> AIM OF THE TASK
Produce word for word the lines of the data below running from the one that has "## T33W + L98M" to the one that has "The predicted effect", inclusive, and no others.

> STORED DATA
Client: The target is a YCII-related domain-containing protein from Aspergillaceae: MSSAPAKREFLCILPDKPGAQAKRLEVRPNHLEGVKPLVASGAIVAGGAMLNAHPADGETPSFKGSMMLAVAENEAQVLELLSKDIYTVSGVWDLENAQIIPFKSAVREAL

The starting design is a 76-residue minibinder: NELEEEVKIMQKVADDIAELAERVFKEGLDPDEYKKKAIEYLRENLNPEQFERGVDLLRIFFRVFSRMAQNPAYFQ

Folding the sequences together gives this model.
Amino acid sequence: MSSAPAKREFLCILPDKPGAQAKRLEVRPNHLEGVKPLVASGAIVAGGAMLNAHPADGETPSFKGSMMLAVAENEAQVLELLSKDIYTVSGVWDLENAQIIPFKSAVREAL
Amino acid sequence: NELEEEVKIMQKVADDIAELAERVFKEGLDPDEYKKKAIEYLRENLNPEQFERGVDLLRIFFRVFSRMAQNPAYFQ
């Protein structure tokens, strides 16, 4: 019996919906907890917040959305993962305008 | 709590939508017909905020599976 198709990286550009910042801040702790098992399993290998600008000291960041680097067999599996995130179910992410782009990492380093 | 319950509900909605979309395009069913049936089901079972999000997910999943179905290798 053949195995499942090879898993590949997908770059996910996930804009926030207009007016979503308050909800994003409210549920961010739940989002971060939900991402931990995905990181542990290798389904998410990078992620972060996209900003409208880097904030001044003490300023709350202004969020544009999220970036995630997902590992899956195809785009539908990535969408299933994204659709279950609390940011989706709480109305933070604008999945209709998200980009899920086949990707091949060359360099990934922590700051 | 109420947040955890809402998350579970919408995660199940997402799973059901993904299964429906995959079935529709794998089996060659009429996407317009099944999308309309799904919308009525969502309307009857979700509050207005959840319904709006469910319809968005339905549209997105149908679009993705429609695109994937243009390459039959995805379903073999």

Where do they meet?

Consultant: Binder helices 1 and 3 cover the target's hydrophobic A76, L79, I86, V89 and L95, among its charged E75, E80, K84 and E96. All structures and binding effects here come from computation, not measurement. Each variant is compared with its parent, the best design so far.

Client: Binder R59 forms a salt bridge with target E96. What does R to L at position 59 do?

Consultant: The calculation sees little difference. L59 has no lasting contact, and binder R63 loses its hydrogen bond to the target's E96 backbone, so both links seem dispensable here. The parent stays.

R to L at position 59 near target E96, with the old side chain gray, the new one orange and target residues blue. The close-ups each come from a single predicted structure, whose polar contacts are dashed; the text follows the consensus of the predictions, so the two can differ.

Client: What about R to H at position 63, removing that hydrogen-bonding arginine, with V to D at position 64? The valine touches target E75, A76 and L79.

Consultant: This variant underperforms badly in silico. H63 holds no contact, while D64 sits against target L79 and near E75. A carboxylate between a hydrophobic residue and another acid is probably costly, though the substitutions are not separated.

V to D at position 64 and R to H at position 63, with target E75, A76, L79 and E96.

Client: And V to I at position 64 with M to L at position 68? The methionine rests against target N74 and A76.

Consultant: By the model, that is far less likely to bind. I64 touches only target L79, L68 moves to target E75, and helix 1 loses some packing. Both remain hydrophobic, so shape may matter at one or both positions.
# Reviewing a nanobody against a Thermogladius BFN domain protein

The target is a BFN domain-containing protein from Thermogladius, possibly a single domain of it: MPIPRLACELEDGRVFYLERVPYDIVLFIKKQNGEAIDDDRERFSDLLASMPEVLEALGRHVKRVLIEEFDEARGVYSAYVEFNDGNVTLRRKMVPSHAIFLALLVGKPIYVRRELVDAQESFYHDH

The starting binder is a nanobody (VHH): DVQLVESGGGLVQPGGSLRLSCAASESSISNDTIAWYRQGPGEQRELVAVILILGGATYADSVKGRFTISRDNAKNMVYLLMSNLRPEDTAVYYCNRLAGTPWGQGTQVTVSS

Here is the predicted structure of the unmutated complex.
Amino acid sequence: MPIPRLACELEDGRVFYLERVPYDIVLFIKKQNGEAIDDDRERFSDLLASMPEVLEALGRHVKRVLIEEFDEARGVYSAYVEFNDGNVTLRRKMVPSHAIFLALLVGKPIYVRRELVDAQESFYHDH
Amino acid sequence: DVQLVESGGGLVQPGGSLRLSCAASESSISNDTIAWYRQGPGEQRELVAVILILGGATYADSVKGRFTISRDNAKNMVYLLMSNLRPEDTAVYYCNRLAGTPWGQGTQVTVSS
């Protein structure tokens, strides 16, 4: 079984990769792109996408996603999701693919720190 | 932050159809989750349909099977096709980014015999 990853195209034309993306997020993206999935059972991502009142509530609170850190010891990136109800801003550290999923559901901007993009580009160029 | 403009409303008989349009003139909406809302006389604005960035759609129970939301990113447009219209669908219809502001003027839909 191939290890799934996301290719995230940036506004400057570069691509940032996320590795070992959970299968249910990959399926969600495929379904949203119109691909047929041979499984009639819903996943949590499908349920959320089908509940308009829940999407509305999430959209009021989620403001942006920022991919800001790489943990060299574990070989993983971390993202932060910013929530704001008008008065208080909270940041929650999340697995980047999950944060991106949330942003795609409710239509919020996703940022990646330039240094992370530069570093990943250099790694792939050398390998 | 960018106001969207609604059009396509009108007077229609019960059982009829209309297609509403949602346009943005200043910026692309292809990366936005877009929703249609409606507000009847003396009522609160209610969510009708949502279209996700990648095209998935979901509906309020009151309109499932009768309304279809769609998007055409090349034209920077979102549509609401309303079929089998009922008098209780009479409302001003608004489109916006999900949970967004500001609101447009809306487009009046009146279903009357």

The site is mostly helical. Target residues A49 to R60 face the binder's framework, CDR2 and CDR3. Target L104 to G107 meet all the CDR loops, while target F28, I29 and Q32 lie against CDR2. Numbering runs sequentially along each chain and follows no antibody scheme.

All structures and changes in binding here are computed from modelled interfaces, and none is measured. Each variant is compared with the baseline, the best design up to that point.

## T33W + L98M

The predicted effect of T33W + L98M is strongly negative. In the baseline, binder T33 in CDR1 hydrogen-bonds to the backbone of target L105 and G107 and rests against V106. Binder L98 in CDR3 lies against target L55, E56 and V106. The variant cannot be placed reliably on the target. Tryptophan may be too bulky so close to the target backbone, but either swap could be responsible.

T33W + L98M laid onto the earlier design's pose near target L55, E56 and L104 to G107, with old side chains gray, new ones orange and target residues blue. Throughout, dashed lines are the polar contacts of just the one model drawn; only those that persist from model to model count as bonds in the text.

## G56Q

> SOLUTION FOR THIS TASK
## T33W + L98M

The predicted effect of T33W + L98M is strongly negative. In the baseline, binder T33 in CDR1 hydrogen-bonds to the backbone of target L105 and G107 and rests against V106. Binder L98 in CDR3 lies against target L55, E56 and V106. The variant cannot be placed reliably on the target. Tryptophan may be too bulky so close to the target backbone, but either swap could be responsible.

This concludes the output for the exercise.